Kavel işçisi greve çıktığında neler oluyor; Koç ailesinin hissedarı olduğu bu fabrikada patron önce direk ve açık tehdit ediyor. Sökmediğini görünce evlere T.Maden-İş’i ve grevi kötüleyen mektuplar ile haberler yollanmaya başlanıyor. Bunlar da tutmayınca sendika yönetiminden uzlaşmacı sendikacılar istifa ettirilip (4. Bölge Temsilcisi Fahri İngün) karşı sendika kurulmaya çalışılıyor. Ayrıca başka fabrikalardan getirilen işçiler ile müdahale edilmeye, grev karşıtı “patronlar dayanışması” oluşturulmaya çalışılıyor, sonra bir direniş karşıtı klasiği olan polis devreye giriyor gibi...

Kavel işçileri ise öncelikli olarak bir işçi sınıfı mücadele klasiği olan fabrika içi birlik ve dayanışmalarını yüksek tutuyorlar. Bu noktada Kemal Türkler ve T. Maden-İş Sendikası’nın kararlı tutumları büyük rol oynuyor. Tezgah başında çalışmadan oturulma kararının alındığı toplantıda Kemal Türkler’in; “Nasıl olsa çalışmıyoruz diyerek tezgah başında uyumayacaksınız, gazete okumayacaksınız ve işe geç gelmeyeceksiniz...” ve ardından “namus ve şeref sözü”(1) verdirmesi oldukça etkili olur. Ardından işçi sınıfının diğer öbeklerinden ve uluslararası sendikalardan gelen bazen nakdi, bazen fiili dayanışmalar, özellikle ailelerin, komşu fabrikaların ve İstinye halkının destekleri grevin sürdürülmesinde olumlu rol oynuyor. İşçiler evlerinde yiyemediklerini dayanışma sayesinde yiyebiliyorlar...

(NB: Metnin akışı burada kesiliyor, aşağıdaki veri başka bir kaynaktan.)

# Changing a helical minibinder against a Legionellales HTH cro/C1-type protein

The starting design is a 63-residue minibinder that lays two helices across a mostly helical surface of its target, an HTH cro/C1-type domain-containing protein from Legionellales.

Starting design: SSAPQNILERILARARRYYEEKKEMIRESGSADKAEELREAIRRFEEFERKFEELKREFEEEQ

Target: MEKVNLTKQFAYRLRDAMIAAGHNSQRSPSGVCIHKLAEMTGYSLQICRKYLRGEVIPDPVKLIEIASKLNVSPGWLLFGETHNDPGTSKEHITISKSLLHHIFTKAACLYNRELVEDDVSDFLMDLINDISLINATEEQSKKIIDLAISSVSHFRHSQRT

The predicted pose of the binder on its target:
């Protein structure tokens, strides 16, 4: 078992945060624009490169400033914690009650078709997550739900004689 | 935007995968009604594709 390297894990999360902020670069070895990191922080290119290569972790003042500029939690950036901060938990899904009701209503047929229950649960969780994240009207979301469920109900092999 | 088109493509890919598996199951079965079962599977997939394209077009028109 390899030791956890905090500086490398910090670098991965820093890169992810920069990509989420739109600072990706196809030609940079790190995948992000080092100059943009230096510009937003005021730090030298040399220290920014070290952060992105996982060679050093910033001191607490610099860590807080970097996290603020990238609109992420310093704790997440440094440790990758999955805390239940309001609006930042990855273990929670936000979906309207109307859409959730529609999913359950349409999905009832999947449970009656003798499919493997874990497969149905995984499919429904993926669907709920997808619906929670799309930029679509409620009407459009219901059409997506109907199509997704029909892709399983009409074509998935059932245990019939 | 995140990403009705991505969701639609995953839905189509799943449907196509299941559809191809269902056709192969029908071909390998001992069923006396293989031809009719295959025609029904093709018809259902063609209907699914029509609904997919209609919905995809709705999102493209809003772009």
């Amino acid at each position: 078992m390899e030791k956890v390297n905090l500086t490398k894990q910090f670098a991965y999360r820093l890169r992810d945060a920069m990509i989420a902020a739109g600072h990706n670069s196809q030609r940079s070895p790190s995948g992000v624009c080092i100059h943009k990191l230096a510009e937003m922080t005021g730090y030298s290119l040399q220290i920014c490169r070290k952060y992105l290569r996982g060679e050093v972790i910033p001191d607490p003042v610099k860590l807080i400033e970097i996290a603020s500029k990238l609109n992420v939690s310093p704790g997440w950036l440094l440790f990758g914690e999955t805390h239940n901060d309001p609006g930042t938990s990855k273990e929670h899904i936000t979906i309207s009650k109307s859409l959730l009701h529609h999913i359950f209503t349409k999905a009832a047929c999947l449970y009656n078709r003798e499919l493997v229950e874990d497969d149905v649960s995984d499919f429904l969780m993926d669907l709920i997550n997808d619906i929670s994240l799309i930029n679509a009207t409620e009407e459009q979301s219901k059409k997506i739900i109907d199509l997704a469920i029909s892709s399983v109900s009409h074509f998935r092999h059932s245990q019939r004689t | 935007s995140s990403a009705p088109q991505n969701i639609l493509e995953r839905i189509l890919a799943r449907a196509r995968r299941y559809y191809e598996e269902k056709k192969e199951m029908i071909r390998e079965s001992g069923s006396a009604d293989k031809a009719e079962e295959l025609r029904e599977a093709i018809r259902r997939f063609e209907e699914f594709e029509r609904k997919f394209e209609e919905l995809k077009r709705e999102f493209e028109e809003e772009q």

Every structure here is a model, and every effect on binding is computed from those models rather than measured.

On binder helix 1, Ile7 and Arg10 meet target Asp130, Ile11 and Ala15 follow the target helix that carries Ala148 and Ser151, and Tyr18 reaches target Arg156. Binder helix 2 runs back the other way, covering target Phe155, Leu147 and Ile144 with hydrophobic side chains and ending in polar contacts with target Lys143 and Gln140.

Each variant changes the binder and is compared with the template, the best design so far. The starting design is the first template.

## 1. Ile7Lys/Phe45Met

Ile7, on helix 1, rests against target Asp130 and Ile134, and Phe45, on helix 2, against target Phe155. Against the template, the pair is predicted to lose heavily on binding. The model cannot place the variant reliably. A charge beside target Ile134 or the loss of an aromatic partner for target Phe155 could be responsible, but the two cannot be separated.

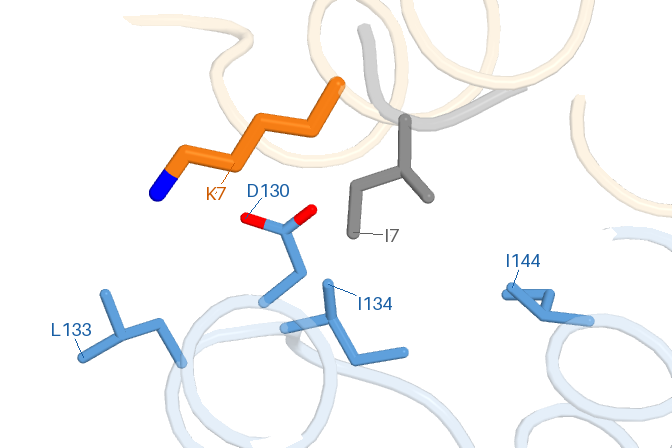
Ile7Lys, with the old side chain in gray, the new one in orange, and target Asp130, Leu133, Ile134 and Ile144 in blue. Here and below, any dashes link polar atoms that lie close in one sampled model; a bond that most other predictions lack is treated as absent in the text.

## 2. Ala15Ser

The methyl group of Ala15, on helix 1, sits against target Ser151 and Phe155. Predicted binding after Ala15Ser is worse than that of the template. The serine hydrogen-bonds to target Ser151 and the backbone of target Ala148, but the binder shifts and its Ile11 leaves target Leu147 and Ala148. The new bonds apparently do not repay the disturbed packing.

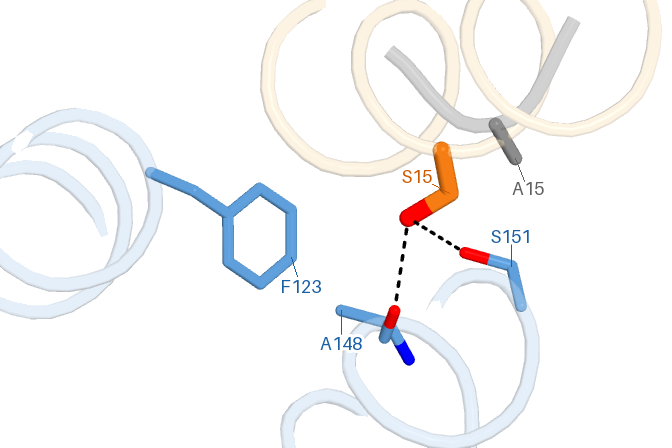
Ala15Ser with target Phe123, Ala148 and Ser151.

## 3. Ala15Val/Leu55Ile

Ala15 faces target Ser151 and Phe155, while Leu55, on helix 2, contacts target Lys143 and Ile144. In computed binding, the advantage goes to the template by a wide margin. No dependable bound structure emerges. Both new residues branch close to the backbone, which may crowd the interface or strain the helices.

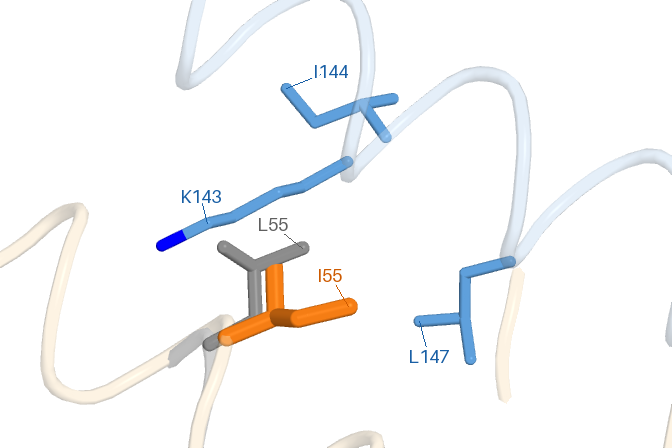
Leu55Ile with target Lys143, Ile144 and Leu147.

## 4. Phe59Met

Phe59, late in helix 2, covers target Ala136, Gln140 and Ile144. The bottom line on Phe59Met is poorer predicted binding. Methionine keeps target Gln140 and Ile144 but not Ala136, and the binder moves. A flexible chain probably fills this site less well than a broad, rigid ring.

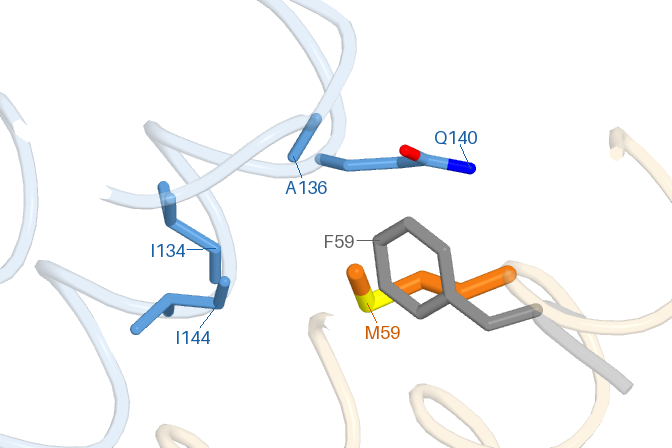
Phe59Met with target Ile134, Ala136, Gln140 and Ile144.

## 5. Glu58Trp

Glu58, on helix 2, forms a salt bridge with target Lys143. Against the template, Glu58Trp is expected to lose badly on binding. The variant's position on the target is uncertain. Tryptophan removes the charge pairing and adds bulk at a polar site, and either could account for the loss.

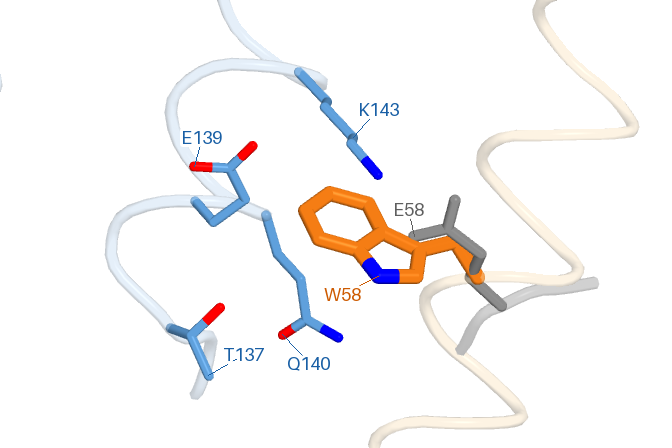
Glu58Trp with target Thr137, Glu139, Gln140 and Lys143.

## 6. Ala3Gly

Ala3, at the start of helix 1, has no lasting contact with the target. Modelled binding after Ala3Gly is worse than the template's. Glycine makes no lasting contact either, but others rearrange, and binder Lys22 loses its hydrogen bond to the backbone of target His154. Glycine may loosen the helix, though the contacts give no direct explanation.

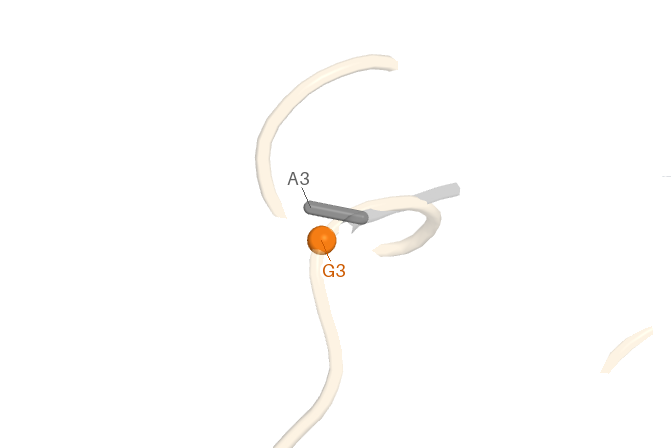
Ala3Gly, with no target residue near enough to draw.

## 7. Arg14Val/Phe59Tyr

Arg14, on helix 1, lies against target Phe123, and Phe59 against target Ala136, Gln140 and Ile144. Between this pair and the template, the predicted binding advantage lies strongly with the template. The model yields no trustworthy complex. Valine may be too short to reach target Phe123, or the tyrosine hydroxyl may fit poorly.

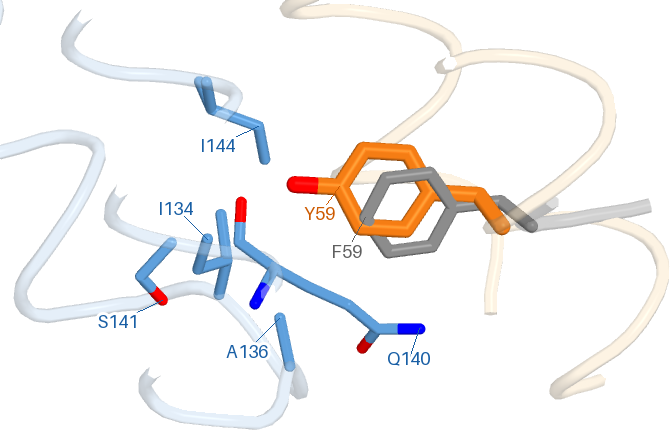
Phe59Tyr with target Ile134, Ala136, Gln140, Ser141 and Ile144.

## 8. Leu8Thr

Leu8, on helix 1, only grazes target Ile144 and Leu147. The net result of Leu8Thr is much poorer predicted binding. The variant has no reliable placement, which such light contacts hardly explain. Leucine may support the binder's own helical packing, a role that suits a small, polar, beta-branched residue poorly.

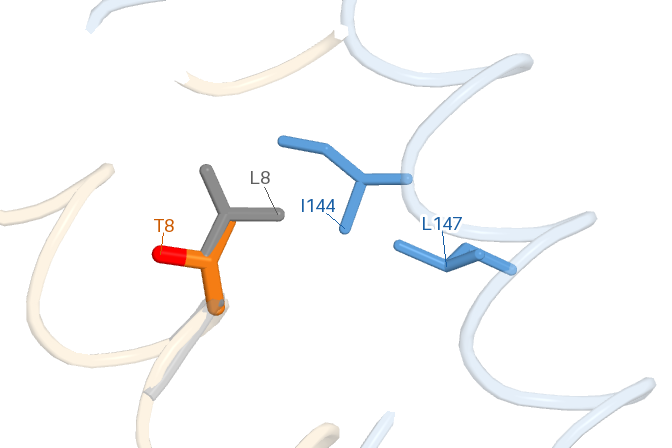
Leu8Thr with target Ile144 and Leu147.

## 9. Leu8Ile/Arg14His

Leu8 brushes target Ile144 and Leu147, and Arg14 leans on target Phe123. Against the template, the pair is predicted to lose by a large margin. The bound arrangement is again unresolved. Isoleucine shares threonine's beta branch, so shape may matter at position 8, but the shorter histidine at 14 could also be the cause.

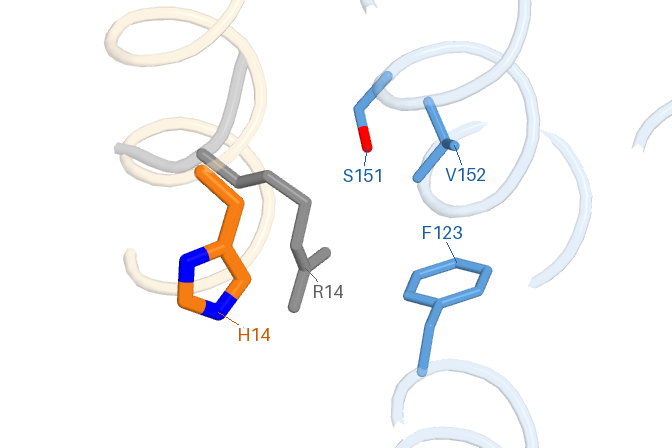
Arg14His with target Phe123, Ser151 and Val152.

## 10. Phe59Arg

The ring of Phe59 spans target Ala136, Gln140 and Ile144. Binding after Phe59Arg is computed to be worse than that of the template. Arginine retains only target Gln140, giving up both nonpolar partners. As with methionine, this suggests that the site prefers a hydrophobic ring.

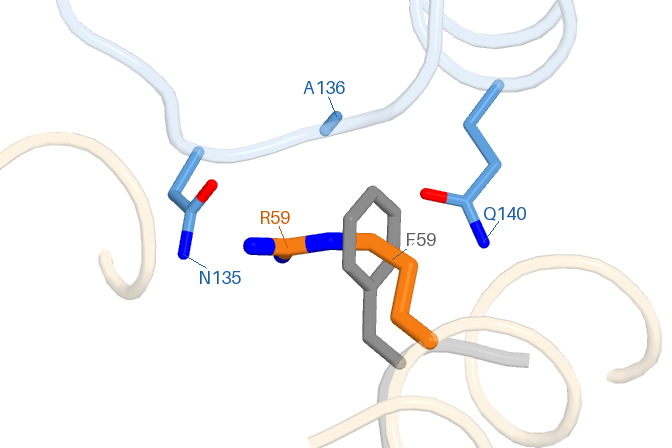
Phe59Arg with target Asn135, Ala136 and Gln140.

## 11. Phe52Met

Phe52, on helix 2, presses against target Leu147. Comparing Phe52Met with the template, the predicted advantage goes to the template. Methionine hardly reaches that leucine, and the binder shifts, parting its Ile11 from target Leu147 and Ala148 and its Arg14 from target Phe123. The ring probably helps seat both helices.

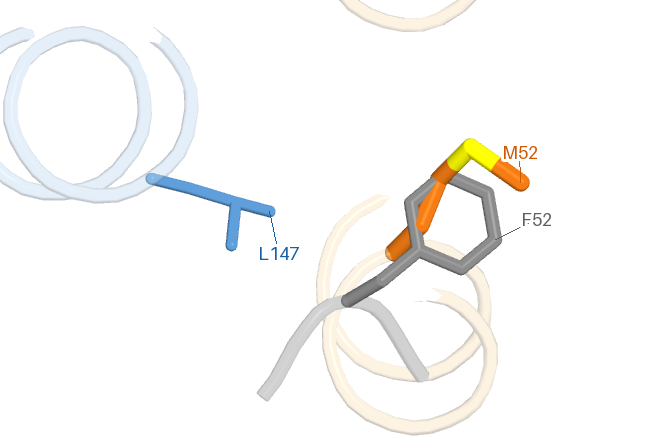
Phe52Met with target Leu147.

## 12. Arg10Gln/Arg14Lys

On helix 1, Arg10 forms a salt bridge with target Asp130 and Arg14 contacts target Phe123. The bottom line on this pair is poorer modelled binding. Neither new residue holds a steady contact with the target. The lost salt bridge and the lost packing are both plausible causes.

Kavel Grevi bu topraklarda ki ilk direniş değil... Elbette yüzyıllık tarih içerisinde tersane, demir yolu, tütün işçilerinin onlarca grev ve direnişi, 46’lı yılların sendikal sıçrayışının yarattığı birikimlerin tümü bu grevde etkili olmuştur. Yani, işçi sınıfının politik ve ekonomik mücadele tarihi deneyerek ve güç biriktirerek yalın bir şekilde ilerlerken, günümüzde iyice köşeye sıkışan burjuvazi ise daha antidemokratik, en basit özgürlük karşısında daha tahammülsüz, çıkarları sarsıldığında daha militarist ve terörist oluyor...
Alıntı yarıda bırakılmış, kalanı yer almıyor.